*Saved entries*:

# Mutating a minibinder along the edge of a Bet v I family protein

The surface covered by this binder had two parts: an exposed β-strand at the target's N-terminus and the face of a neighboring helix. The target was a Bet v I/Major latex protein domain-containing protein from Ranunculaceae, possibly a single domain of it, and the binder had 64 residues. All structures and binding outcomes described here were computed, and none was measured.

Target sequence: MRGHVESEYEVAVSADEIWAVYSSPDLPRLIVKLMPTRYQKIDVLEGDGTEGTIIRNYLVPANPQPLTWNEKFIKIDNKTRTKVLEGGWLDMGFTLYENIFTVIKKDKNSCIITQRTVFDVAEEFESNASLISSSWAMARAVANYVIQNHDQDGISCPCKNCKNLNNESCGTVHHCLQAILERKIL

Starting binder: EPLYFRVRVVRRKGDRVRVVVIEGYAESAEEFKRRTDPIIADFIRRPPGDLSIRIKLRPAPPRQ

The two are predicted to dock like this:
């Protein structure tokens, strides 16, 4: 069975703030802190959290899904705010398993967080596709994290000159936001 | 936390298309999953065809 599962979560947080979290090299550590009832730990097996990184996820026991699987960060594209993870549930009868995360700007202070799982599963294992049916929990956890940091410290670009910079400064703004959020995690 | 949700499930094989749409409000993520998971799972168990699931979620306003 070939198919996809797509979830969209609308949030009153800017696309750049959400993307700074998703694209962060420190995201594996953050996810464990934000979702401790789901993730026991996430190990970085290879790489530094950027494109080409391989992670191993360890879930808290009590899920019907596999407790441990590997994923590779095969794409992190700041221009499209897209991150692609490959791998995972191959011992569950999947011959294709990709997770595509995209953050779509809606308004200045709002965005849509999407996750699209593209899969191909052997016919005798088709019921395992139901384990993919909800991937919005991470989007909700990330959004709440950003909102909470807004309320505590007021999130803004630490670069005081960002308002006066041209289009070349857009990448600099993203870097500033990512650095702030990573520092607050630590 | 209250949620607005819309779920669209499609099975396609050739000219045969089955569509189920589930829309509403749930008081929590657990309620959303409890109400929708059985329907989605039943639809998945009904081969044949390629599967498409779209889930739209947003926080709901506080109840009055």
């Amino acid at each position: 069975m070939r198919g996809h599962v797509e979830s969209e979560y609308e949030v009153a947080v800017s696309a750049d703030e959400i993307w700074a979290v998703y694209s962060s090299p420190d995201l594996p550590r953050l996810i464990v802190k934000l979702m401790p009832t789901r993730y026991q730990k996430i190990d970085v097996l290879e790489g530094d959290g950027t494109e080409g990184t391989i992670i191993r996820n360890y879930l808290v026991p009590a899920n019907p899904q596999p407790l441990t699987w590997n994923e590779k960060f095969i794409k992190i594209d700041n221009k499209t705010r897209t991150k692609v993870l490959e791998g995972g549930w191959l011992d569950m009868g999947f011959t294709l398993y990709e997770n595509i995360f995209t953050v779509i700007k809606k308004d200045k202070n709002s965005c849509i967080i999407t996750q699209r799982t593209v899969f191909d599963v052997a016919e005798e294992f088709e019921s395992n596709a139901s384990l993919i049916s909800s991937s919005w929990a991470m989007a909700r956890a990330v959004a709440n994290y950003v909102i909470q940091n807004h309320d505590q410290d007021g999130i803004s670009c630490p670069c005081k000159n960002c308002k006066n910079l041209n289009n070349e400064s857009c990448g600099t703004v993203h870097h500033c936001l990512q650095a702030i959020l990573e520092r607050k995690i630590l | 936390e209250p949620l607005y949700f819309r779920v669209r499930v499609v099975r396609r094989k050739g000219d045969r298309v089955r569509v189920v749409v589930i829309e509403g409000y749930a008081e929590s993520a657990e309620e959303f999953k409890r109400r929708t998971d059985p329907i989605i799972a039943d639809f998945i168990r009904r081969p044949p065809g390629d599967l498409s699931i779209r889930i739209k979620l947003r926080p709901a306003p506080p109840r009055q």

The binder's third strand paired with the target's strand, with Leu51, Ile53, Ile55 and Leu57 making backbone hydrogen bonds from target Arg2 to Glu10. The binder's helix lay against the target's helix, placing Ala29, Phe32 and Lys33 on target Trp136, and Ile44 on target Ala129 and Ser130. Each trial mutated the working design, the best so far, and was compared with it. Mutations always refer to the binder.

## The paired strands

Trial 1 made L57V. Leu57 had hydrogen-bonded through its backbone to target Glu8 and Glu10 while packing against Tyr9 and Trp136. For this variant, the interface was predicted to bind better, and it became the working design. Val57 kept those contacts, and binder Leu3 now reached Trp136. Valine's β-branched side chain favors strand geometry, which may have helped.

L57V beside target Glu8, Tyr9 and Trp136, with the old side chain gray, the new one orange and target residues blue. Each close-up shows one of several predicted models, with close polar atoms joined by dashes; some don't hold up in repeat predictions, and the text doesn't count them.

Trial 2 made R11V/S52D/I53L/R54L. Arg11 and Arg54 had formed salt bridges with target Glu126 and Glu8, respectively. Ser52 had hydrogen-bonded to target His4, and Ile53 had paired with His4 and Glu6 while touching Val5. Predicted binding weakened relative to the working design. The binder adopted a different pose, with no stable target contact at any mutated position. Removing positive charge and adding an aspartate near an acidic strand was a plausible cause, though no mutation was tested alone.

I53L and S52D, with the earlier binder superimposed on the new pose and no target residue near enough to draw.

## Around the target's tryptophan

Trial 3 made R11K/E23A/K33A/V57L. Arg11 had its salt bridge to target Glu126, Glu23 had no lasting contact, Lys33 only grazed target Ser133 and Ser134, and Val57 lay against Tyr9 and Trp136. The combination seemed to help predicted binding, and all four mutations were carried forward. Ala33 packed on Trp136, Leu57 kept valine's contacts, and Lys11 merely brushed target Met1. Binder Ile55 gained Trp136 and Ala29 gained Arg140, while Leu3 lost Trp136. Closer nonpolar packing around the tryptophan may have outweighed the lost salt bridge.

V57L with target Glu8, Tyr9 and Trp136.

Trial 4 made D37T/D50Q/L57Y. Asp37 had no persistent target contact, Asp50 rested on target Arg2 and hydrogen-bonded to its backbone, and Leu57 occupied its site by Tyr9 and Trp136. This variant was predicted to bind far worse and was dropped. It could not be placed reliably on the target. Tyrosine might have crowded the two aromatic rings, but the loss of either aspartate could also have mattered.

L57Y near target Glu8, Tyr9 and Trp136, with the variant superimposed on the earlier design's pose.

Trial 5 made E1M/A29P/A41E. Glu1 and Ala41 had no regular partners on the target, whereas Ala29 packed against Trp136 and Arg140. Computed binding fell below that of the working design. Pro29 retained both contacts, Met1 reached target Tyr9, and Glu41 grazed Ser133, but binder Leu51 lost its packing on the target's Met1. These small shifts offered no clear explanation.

*The task*: Please transcribe exactly the line containing "L57Y near target" and every line after it through the end of the records, and nothing else.

*Task result*:
L57Y near target Glu8, Tyr9 and Trp136, with the variant superimposed on the earlier design's pose.

Trial 5 made E1M/A29P/A41E. Glu1 and Ala41 had no regular partners on the target, whereas Ala29 packed against Trp136 and Arg140. Computed binding fell below that of the working design. Pro29 retained both contacts, Met1 reached target Tyr9, and Glu41 grazed Ser133, but binder Leu51 lost its packing on the target's Met1. These small shifts offered no clear explanation.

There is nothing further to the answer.